I have the following homework problem:

Let $(X_n)_{n \geq 0}$ be a Markov chain on the state space $\lbrace0,1,...\rbrace$. Writing $p_i := p_{i,i+1}$ and $q_i := p_{i,i-1}$, the transition probabilities are $$p_0 = 1, \qquad \mathrm{and}\quad p_i + q_i =1, \quad \frac{q_i}{p_i} = \left(\frac{i}{i+1}\right)^2 \mathrm{for} \; i \geq 1$$

I am asked to show that almost surely we have $X_n \rightarrow \infty$ as $n \rightarrow \infty$.

[Incidentally, I'd like to check my definition of almost sure convergence in this case: I'd say that $X_n \rightarrow \infty$ almost surely just when for every $K\geq 0$ there is $N=N_K$ such that $\mathbb{P}(X_n \geq K \;| \;n \geq N) = 1.] $

It is easy to see that $p_i > 1/2$ for all $i$. The result is then I think intuitively clear by comparison to the asymmetric random walk on the same state space with $p_i = p > 1/2$ for all $i$; the limit in that case is a consequence of the strong law of large numbers.

Now write the hitting probability $h_i^k := \mathbb{P}(X_n = k \textrm{ for some }n \geq 0 \; | \; X_0 = i)$. I believe the result would follow if I could show that

(a) wherever $i \leq k$ we have $h_i^k = 1$, and
(b) for any fixed k, we have $\lim_{i \rightarrow \infty} h_i^k = 0$

Questions: (1) Does the result indeed follow from (a) and (b)?
(2) (b) is clear.

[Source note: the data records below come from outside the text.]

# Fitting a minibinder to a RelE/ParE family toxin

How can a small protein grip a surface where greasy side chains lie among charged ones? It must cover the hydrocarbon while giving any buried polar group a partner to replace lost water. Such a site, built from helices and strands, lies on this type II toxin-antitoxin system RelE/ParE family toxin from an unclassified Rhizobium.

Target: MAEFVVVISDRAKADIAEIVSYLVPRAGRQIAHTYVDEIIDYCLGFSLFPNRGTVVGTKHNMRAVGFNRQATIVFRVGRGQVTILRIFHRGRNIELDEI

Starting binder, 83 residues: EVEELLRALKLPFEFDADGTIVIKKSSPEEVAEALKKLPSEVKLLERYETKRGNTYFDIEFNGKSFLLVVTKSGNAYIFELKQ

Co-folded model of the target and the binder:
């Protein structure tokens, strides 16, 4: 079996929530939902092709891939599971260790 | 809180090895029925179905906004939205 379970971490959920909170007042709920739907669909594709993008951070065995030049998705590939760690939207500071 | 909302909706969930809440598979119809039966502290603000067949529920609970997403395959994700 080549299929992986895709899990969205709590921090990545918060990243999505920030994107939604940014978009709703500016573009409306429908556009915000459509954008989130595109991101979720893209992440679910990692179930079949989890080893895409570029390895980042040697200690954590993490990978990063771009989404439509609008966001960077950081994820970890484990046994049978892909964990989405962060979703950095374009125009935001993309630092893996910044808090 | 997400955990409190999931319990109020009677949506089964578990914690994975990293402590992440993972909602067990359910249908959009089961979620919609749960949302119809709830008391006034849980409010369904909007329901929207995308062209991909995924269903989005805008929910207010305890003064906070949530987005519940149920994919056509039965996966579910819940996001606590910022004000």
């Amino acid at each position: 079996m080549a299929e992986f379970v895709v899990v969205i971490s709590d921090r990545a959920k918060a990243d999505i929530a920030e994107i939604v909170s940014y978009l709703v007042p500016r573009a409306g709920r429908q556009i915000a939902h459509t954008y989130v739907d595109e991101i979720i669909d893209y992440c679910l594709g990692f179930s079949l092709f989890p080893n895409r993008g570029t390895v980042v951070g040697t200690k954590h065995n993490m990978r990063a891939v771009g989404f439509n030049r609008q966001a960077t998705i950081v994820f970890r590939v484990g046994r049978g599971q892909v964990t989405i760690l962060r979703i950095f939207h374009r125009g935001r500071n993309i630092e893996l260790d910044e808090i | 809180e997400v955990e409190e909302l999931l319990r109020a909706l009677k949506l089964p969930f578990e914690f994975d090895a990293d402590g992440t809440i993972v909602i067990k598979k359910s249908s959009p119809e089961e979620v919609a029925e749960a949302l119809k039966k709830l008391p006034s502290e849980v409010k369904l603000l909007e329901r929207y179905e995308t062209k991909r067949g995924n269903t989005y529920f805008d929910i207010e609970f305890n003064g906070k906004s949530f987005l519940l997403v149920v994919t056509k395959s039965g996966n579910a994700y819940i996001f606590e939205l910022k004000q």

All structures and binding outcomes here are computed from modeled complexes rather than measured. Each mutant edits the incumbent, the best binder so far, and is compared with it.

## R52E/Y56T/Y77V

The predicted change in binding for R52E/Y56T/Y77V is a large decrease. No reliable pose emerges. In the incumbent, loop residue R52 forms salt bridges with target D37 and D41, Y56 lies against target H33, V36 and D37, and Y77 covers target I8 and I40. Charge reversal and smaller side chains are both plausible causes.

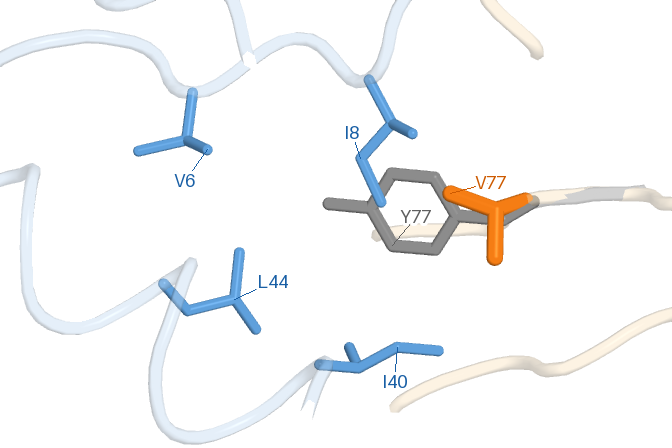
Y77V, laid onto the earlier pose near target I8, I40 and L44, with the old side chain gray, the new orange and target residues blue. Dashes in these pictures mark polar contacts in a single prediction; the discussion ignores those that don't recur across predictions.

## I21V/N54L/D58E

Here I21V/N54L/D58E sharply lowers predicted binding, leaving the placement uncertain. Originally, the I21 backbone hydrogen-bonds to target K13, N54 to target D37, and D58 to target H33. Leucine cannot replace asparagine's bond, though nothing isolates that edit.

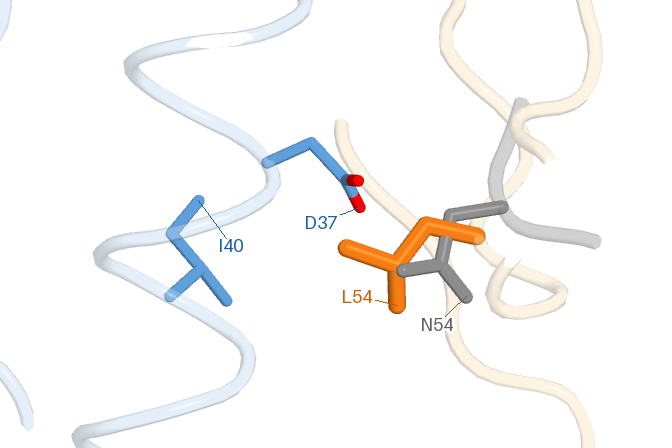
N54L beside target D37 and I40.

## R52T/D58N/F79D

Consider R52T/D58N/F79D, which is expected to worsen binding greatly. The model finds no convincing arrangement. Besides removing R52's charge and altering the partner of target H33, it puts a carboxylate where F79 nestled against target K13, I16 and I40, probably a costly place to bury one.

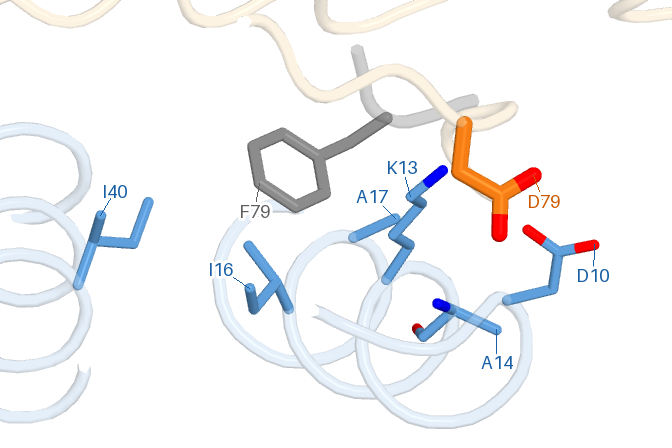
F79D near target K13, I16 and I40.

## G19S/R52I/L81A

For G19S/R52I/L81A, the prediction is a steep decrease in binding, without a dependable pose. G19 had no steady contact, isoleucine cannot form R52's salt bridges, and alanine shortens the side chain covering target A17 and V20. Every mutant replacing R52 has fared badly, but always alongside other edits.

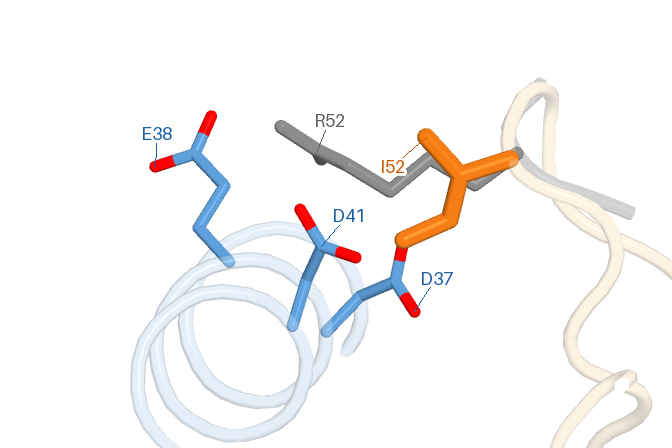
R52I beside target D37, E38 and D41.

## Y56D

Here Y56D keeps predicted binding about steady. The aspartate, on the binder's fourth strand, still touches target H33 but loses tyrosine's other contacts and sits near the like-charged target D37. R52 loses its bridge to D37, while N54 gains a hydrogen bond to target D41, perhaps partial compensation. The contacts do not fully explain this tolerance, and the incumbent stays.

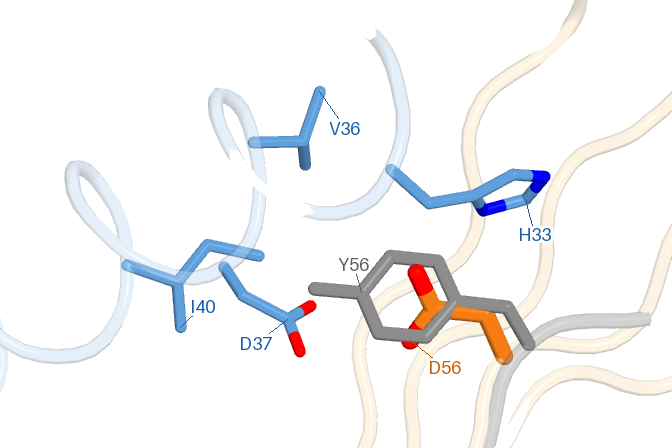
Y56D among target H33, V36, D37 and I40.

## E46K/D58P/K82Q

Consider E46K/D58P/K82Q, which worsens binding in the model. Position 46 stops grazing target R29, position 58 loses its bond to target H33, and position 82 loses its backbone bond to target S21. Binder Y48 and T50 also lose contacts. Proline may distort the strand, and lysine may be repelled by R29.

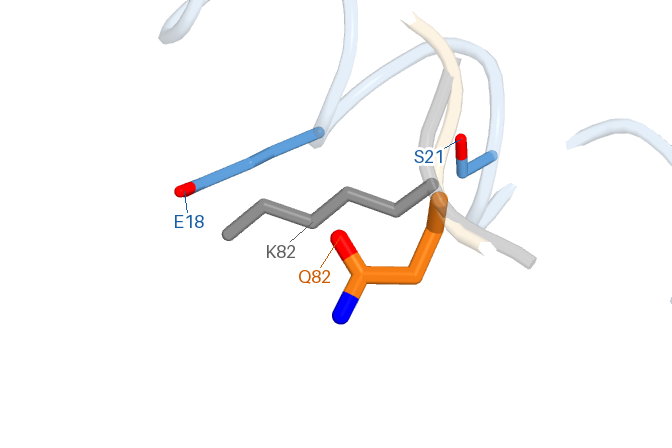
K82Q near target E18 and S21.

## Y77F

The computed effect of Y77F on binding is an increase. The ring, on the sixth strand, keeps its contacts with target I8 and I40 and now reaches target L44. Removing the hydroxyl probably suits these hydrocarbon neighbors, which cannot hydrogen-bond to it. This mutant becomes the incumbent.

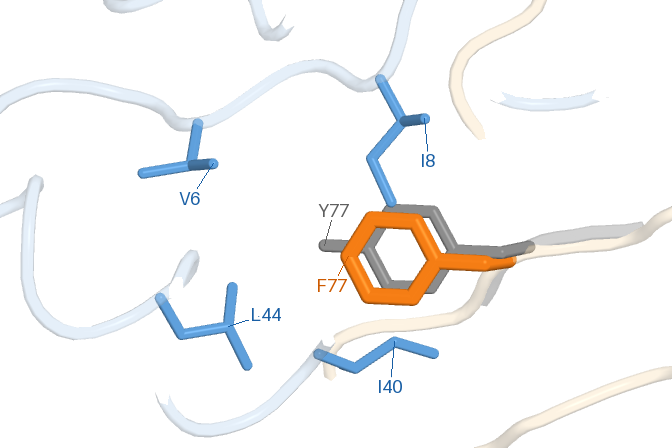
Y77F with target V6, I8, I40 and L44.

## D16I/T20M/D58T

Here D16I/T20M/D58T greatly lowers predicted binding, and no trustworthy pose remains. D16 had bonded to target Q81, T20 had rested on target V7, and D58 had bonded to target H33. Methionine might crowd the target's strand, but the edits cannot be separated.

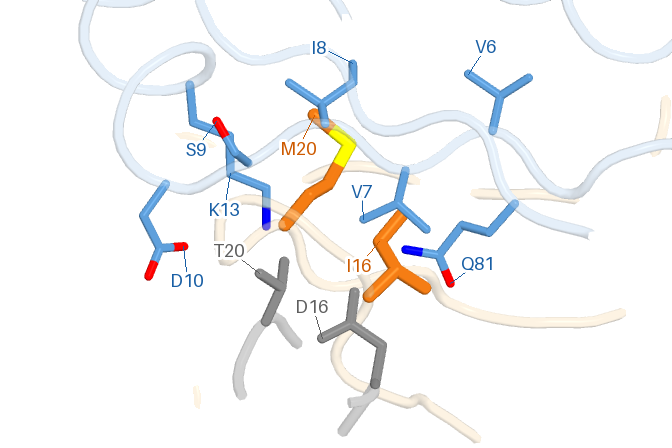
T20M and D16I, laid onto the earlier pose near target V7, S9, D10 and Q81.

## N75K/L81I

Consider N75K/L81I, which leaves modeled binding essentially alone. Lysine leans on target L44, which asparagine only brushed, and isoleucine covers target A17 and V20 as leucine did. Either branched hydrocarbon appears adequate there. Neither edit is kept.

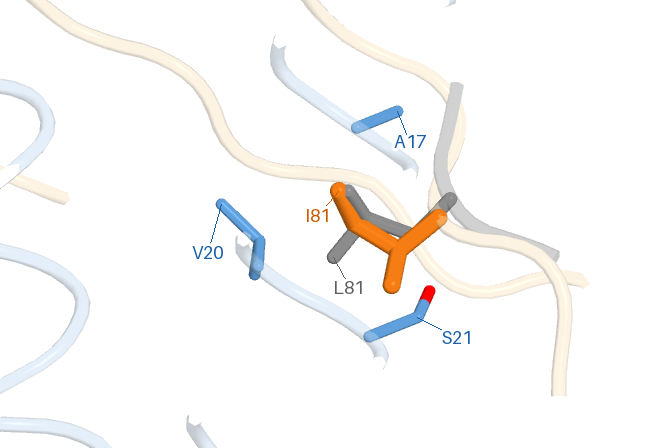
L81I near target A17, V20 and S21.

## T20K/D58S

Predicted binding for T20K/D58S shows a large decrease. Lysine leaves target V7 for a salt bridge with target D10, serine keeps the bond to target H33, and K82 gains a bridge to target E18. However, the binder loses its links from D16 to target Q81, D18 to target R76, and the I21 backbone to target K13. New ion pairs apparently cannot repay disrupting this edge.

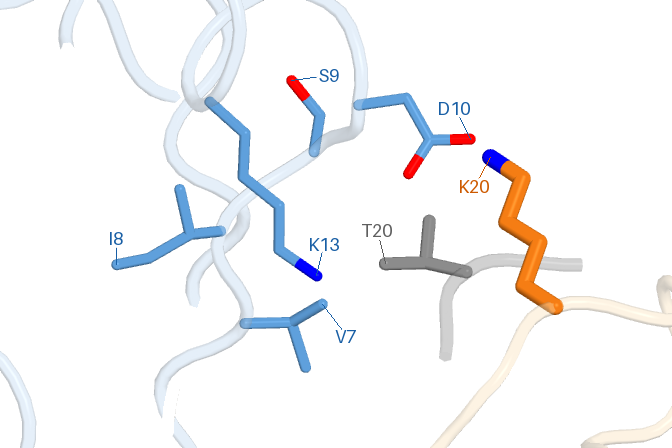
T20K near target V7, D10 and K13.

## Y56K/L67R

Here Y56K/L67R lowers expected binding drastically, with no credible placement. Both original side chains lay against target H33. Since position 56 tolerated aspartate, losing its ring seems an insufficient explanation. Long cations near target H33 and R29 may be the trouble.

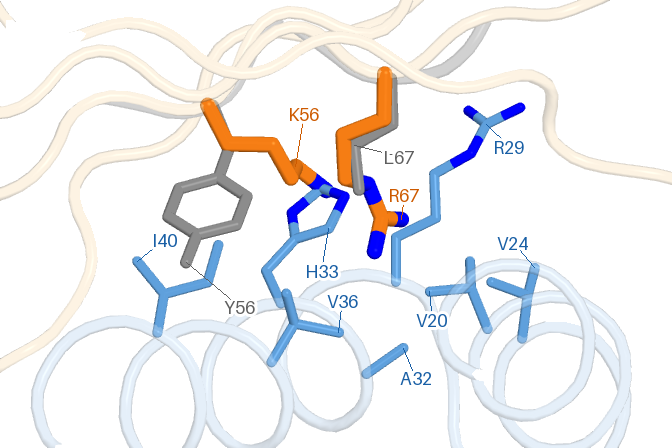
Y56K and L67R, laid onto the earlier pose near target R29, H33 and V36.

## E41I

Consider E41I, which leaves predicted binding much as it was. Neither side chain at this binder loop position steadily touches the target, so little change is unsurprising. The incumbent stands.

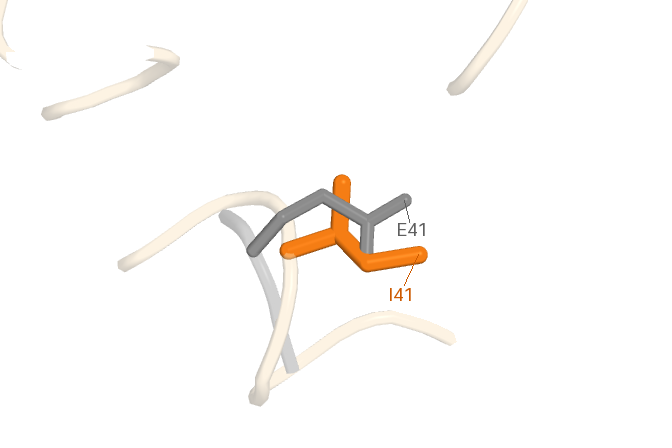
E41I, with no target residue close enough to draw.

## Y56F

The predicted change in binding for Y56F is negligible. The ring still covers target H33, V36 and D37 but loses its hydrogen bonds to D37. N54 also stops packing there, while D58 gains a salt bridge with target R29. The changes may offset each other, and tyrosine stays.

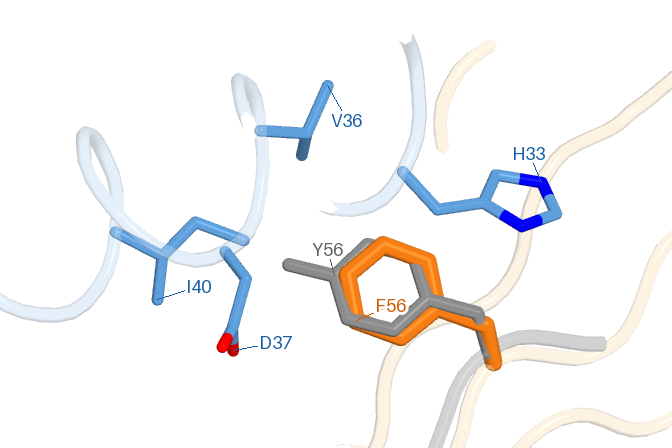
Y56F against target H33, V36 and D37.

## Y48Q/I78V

How might one show (a)?

Answer 1

In the last comment you gave all the necessary ideas for the solution, so let us summarize and formalize them.

Let us denote by $\mathscr X = \{0,1,2,\dots\}$ the state space, the set $A_k = \{0,1,2,\dots,k\}\subset \mathscr X$ and an events $$ \mathrm A_k = \{X_n \in A_k\text{ for infinitely many }n\} $$ and its complement $$ \mathrm B_k = \{\text{there is }N:X_n\in A_k^c \text{ for all }n\geq N\} $$ and note that $\mathrm B_{k+1}\subset \mathrm B_k$.

1. $\mathsf P_i$-a.s. convergence $X_n\to \infty$ means that for any $i\in\mathscr X$ it holds that $\mathsf P_i\{\mathrm B_k\} = 1$ for all $k\geq 0$ or equivalently $$ \mathsf P_i\left\{\bigcap\limits_{k=0}^\infty\mathrm B_k\right\} = \lim\limits_{k\to\infty}\mathsf P_i\{\mathrm B_k\} =1. $$

2. You've already noticed that $\mathscr X$ is a closed communicating transitive class. Thus $$ \mathsf P_i\{X_n = i\text{ for infinitely many }n\} = 0. $$ As a consequence $\mathsf P_i\{\mathrm A_k\} = 0$ since $A_k$ is finite, hence $\mathsf P_i\{\mathrm B_k\} = 1$ and $\lim\limits_{k\to\infty}\mathsf P_i\{\mathrm B_k\} =1$.